Whenever a line in the records below holds the string "minibinder", copy it out.

(Stored items)
++++++++

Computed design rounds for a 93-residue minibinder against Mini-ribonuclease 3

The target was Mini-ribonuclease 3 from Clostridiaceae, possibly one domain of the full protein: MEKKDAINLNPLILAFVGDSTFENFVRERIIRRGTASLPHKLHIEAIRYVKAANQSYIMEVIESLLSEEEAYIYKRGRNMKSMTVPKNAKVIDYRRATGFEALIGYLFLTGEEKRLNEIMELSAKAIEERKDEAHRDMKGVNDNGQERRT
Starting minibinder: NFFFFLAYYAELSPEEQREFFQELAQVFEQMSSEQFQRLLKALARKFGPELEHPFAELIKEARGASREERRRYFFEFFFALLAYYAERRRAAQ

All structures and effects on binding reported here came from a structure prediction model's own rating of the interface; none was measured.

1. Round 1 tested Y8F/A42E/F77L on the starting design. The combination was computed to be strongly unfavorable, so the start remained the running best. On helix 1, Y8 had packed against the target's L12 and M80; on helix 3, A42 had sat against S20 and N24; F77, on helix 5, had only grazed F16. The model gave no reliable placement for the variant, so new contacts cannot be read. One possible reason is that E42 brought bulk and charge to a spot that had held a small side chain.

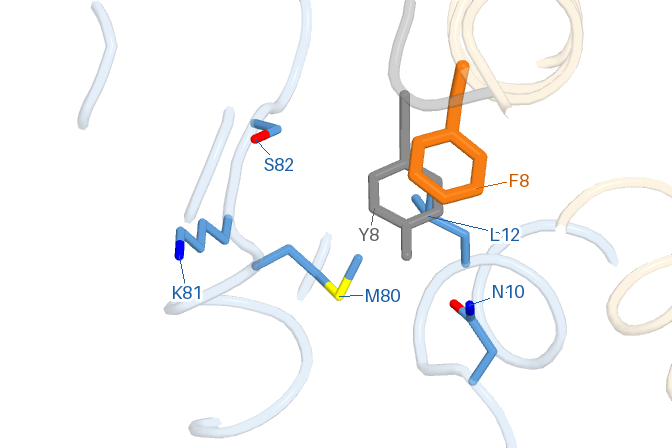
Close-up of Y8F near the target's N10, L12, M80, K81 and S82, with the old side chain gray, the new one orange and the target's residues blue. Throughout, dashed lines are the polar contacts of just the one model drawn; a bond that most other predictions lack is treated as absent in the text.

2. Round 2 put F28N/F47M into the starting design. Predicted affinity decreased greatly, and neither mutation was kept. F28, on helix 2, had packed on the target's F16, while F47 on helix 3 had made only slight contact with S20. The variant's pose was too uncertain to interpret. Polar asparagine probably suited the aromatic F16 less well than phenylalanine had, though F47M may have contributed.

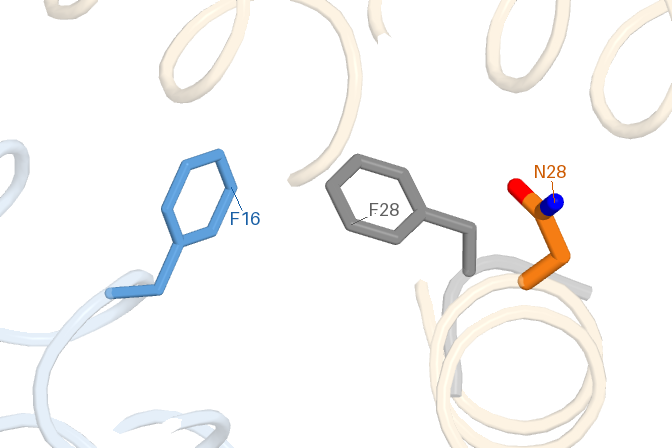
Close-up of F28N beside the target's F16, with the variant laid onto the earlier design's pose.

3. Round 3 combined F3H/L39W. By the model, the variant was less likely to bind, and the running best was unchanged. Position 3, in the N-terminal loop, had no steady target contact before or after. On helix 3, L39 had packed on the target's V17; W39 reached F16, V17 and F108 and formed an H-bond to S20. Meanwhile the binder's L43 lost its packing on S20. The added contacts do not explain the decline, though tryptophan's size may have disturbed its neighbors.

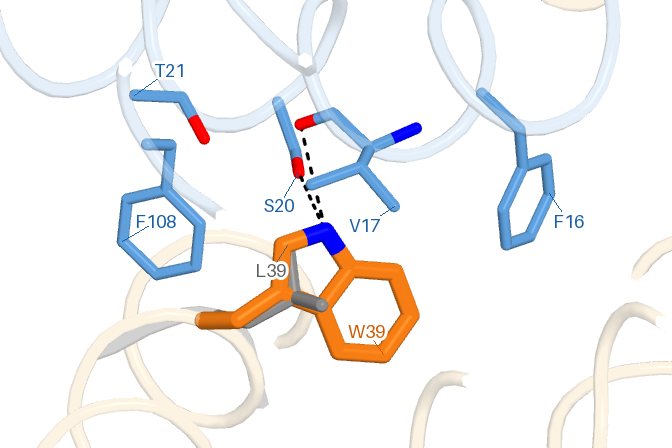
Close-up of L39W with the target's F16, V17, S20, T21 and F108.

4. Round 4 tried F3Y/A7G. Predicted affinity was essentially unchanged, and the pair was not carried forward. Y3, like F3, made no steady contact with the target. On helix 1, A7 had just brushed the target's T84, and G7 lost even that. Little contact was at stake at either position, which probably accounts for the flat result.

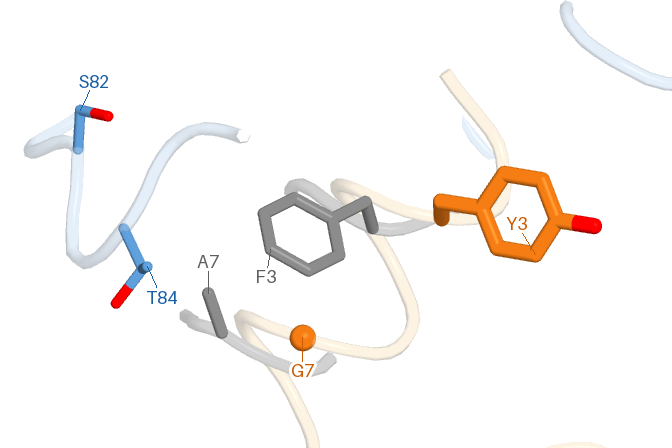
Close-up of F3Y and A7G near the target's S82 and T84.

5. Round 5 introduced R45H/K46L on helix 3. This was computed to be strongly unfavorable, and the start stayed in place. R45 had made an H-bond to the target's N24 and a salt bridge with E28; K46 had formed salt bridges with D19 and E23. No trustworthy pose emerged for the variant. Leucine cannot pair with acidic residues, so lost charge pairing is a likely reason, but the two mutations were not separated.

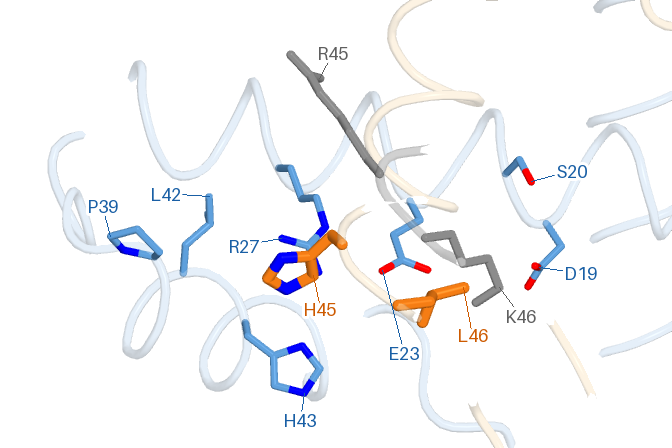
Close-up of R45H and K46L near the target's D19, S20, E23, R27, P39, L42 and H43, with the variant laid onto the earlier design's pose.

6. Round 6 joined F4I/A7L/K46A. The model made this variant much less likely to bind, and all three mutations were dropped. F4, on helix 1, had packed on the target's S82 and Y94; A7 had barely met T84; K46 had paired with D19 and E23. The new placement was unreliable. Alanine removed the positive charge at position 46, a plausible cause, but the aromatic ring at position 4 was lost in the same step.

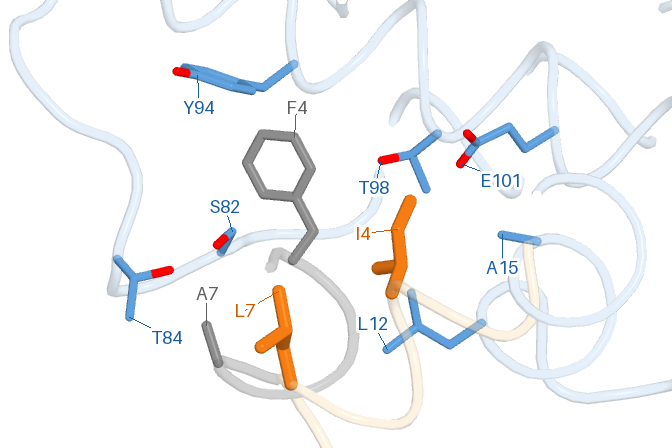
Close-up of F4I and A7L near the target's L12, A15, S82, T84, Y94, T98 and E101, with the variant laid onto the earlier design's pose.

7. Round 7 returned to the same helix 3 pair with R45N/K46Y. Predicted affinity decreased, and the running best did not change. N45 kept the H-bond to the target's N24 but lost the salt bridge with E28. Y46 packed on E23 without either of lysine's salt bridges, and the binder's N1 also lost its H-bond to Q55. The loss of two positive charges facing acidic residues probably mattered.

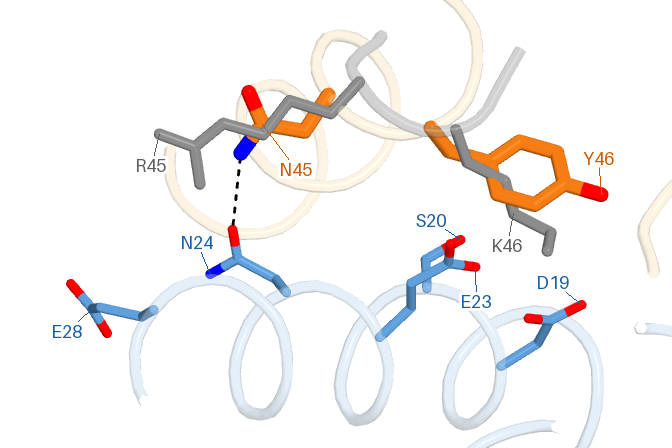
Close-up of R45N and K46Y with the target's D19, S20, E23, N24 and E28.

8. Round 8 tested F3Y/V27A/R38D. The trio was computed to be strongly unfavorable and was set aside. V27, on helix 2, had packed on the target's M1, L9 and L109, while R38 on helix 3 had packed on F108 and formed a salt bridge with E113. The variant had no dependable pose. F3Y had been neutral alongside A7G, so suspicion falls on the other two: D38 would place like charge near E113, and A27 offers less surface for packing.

++++++++

TASK SOLUTION:
Computed design rounds for a 93-residue minibinder against Mini-ribonuclease 3
Starting minibinder: NFFFFLAYYAELSPEEQREFFQELAQVFEQMSSEQFQRLLKALARKFGPELEHPFAELIKEARGASREERRRYFFEFFFALLAYYAERRRAAQ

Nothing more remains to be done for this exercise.